After a prolonged larval period (i.e., 3 to 7 years) metamorphosis occurs.
(i) The buccal region elongates so that the oral hood becomes the buccal funnel with horny teeth, tongue, and a round mouth.
(ii) The endostyle becomes modified to form a thyroid gland which contains iodine.
(iii) The velum disappears leaving a rudiment from which skeletal rods develop to form a filter guarding the pharynx.
(iv) The oesophagus separates from the pharynx and comes to lie dorsal to it.
(v) Gall-bladder and bile duct disappear.
(vi) Gills develop into pouches and open into the pharynx.
(vii) Paired eyes develop completely and move to the surface,
(viii) The nasohypophysial sac enlarges posteriorly
(ix) The continuous dorsal fin breaks into two dorsal and a single caudal fin.
(x) Pericardial cavity becomes separate from the coelom.

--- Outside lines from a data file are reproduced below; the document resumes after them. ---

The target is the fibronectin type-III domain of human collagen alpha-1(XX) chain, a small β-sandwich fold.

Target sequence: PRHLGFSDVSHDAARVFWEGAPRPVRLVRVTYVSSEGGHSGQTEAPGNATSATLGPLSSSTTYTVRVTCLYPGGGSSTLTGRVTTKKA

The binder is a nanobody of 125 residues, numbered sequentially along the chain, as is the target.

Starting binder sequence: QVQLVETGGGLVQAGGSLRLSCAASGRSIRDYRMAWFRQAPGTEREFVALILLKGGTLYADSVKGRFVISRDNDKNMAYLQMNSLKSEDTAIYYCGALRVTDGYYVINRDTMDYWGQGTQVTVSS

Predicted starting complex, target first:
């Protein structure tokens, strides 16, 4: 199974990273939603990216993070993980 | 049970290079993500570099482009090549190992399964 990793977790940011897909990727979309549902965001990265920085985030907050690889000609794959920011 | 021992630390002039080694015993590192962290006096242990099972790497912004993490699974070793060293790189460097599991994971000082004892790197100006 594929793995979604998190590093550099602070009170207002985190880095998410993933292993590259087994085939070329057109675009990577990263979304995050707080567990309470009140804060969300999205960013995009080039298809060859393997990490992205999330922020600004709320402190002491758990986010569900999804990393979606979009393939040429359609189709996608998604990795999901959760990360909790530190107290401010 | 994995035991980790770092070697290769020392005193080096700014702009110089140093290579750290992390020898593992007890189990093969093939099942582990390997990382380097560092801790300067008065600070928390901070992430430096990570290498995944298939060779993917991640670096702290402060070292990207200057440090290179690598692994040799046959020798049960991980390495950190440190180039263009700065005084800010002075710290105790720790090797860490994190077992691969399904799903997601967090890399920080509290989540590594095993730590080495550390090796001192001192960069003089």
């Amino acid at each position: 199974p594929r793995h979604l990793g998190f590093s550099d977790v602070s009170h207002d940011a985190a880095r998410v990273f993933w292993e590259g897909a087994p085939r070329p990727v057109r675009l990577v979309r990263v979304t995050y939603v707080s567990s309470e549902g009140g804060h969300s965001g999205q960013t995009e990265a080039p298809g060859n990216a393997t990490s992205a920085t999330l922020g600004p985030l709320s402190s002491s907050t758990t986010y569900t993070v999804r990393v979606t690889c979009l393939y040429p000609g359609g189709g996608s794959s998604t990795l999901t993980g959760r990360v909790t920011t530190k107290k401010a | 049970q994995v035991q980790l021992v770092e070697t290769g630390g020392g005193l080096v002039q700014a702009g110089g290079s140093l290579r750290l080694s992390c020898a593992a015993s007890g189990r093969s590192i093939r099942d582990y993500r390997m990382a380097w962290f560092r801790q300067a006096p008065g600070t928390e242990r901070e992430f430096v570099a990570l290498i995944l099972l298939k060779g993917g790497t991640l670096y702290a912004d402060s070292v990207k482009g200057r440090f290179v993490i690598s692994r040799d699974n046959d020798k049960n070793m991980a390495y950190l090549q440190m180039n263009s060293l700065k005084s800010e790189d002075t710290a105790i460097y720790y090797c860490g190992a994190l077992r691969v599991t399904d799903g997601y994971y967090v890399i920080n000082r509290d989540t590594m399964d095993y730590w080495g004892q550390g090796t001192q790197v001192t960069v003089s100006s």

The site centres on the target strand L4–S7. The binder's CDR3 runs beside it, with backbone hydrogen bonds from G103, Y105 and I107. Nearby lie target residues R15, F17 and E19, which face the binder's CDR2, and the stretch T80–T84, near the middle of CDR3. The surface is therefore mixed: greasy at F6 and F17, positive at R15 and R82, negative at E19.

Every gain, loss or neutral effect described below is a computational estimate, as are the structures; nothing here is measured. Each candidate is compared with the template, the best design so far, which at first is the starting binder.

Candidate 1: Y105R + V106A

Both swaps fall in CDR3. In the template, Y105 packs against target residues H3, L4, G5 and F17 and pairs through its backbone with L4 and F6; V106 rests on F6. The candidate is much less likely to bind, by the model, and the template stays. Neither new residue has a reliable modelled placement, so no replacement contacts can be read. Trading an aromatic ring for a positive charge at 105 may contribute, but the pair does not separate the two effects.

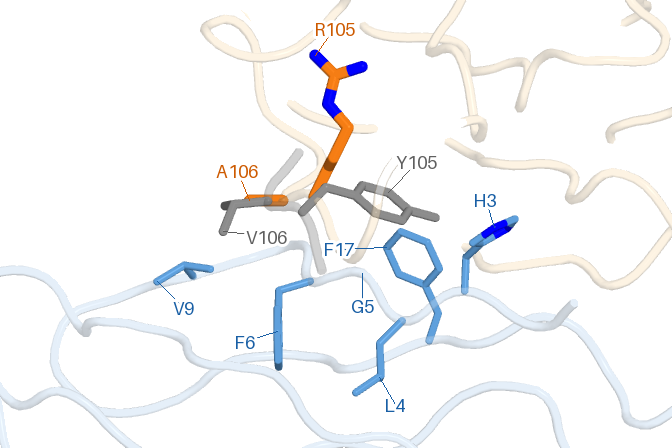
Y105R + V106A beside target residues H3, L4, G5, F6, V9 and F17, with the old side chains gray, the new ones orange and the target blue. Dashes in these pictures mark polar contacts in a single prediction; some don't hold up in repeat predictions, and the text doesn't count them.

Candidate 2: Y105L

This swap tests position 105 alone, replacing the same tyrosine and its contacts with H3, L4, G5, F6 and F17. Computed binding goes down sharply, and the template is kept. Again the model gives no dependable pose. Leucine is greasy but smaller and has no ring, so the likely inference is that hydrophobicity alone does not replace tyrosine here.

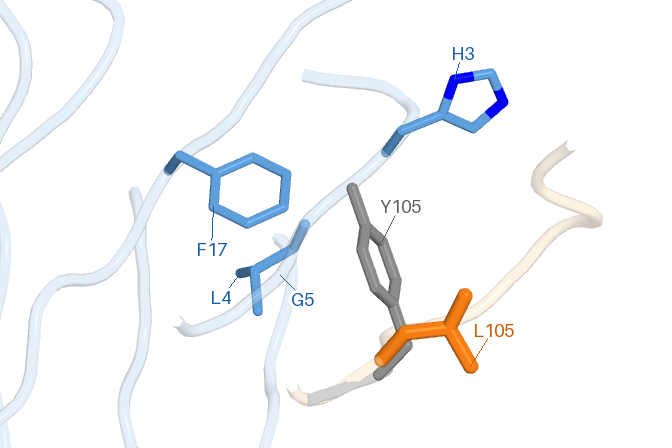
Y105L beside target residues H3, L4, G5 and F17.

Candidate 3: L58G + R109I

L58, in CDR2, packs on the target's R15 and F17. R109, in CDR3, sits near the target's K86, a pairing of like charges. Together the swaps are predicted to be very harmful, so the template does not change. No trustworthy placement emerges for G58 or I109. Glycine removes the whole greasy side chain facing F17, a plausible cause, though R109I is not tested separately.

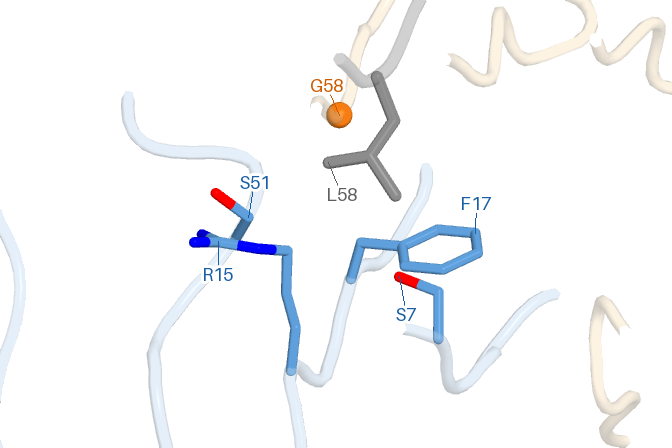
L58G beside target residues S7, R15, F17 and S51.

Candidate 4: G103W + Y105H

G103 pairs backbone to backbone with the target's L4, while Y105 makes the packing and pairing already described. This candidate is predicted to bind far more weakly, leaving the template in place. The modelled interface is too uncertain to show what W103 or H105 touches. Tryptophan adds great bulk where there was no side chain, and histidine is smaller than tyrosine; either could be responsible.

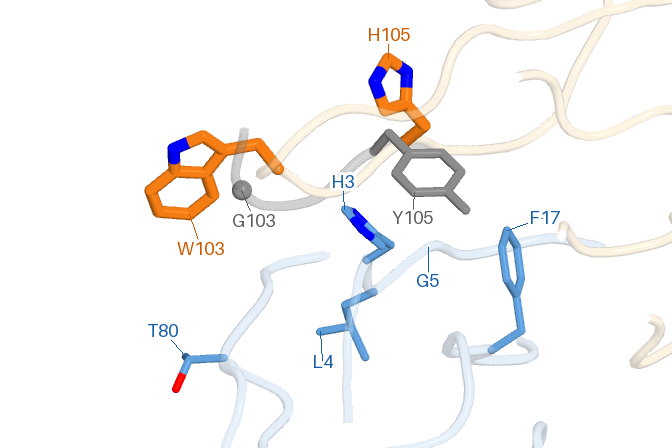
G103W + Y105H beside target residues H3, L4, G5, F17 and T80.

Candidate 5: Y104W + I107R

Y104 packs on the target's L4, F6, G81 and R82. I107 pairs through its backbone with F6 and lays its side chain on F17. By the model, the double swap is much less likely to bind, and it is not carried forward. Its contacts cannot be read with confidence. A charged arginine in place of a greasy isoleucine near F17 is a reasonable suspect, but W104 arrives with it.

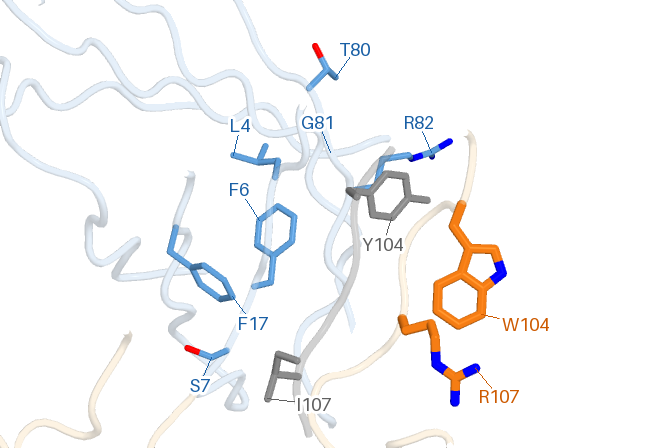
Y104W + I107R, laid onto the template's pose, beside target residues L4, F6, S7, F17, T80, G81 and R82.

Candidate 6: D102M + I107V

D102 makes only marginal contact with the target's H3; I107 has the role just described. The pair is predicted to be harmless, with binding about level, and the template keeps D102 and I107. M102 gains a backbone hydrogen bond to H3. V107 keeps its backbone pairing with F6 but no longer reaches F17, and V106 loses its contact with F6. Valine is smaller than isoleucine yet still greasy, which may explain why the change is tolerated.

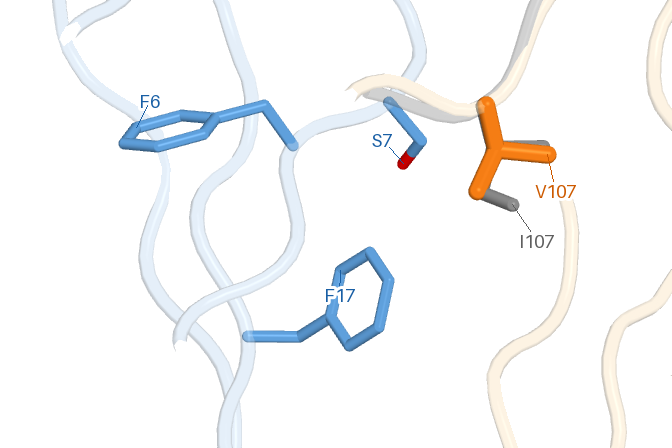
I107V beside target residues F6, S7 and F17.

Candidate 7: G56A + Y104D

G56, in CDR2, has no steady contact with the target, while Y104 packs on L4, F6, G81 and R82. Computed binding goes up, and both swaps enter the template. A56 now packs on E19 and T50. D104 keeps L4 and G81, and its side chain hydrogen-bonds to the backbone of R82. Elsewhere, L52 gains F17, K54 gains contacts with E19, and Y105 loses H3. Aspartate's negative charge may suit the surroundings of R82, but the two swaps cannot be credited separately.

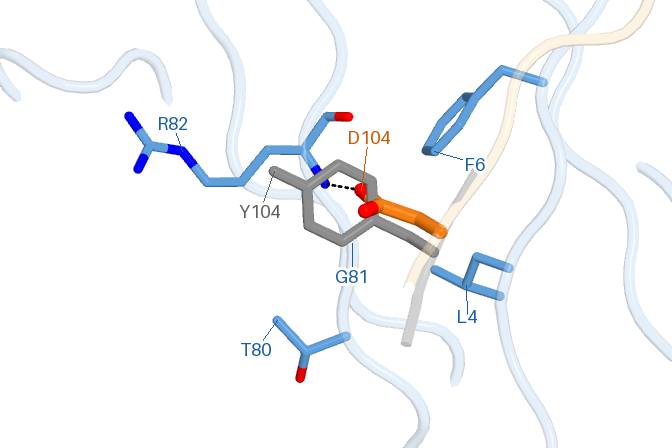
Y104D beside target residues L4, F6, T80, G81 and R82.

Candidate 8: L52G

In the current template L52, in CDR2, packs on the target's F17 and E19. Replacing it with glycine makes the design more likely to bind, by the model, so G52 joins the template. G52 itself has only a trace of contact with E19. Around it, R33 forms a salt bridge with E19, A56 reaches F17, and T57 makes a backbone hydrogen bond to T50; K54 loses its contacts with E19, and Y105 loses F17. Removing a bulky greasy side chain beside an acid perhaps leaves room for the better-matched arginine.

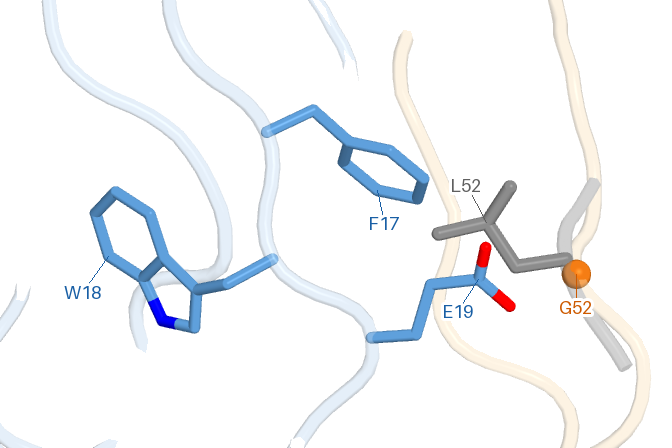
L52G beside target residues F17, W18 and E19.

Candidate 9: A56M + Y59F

The colour of the skin changes from light brown to blackish. Metamorphosis is completed within a few weeks. The young lamprey migrates downstream from river to the open sea where it remains for 3 or 4 years and becomes carnivorous adult. But the gonads ripen only when it returns to the rivers for spawning.
The ammocoete larva is of special interest because it shows striking similarities with Amphioxus, and because it is a very primitive and generalised vertebrate, it may be regarded as a connecting link between Amphioxus and cyclostomes.